→ Task details: How many lines in the material below contain the string "earlier"? Answer with the number alone.

→ Given records:
*** Block opens ***
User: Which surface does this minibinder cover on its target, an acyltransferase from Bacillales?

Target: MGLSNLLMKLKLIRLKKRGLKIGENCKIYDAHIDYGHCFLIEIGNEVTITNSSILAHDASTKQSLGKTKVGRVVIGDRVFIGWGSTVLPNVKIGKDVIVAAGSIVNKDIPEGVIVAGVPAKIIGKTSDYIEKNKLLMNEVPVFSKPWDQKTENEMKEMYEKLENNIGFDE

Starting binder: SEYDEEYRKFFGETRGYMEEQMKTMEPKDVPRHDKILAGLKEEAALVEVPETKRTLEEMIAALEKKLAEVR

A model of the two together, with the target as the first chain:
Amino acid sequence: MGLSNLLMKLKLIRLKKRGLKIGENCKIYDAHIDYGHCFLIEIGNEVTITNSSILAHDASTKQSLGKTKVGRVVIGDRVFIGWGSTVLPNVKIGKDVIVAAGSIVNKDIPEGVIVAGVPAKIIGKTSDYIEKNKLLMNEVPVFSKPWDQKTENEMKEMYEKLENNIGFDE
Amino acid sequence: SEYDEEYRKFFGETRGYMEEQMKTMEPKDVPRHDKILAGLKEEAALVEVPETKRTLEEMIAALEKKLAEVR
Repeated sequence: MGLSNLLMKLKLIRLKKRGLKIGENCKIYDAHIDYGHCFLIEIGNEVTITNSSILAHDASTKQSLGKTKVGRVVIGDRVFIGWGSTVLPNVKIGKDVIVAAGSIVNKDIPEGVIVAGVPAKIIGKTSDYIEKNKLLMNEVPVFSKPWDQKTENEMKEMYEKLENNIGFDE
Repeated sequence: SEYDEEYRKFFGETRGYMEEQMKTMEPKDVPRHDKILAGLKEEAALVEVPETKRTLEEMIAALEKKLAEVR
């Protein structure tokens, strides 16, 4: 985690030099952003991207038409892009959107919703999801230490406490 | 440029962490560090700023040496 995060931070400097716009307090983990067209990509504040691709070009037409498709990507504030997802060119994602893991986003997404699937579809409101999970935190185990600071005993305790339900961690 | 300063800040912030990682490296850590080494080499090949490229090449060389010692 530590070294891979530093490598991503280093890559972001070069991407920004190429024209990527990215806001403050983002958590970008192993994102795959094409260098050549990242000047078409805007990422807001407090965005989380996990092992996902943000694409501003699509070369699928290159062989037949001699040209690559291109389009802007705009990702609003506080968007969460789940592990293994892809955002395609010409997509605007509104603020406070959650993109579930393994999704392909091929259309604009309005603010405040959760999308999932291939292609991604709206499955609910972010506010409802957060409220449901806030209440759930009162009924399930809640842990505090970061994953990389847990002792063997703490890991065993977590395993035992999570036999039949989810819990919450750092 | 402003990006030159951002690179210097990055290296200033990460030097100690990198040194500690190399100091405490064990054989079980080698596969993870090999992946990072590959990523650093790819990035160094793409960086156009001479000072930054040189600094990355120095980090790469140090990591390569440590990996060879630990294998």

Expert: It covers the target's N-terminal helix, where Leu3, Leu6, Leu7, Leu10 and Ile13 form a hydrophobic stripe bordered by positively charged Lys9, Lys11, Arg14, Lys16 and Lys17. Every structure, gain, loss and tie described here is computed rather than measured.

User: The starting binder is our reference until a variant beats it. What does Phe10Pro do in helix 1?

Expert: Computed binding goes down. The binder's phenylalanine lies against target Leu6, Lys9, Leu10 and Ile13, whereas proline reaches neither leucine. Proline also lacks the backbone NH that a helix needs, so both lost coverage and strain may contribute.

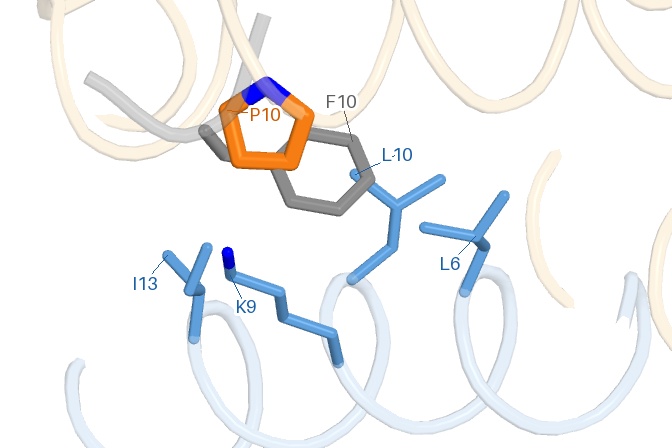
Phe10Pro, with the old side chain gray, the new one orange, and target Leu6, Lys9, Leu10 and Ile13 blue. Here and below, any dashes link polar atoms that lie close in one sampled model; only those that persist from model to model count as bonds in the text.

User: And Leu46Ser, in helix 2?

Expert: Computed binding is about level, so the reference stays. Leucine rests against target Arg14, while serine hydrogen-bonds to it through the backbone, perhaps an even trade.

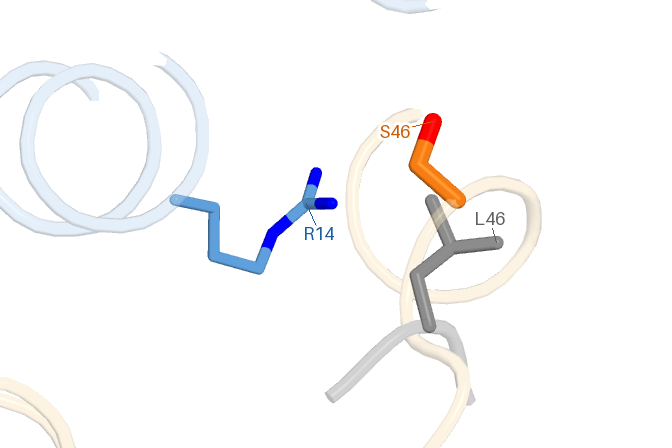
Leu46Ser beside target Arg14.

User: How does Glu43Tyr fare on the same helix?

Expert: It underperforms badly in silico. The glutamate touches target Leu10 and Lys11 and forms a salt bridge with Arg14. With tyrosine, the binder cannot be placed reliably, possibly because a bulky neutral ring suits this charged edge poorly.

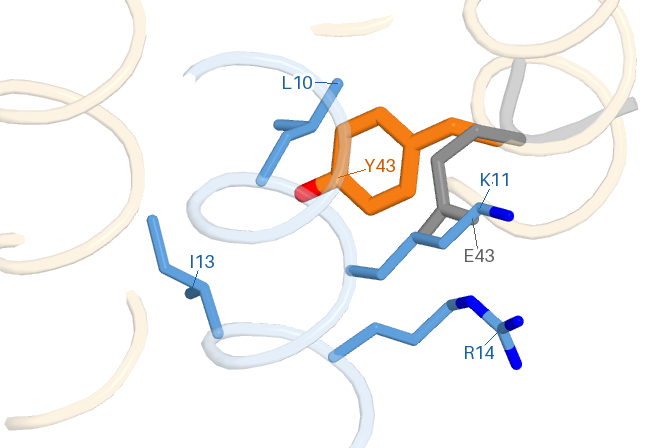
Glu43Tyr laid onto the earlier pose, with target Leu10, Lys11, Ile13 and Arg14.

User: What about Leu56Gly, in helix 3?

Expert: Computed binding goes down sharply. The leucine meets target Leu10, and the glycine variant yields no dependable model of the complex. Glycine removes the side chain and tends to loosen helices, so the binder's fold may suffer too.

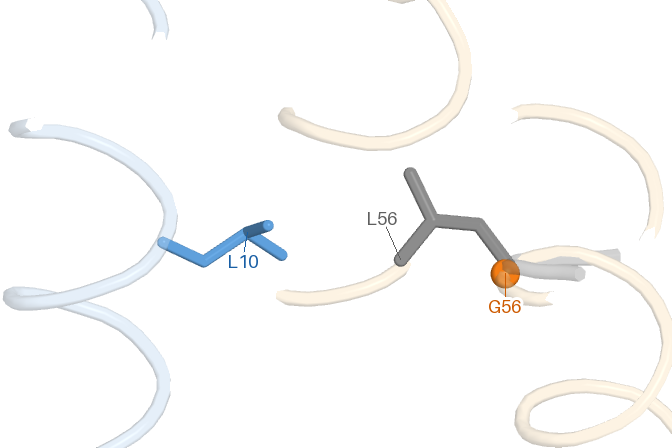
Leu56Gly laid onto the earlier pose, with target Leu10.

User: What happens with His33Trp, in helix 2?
*** Block closes ***
→ The answer: 2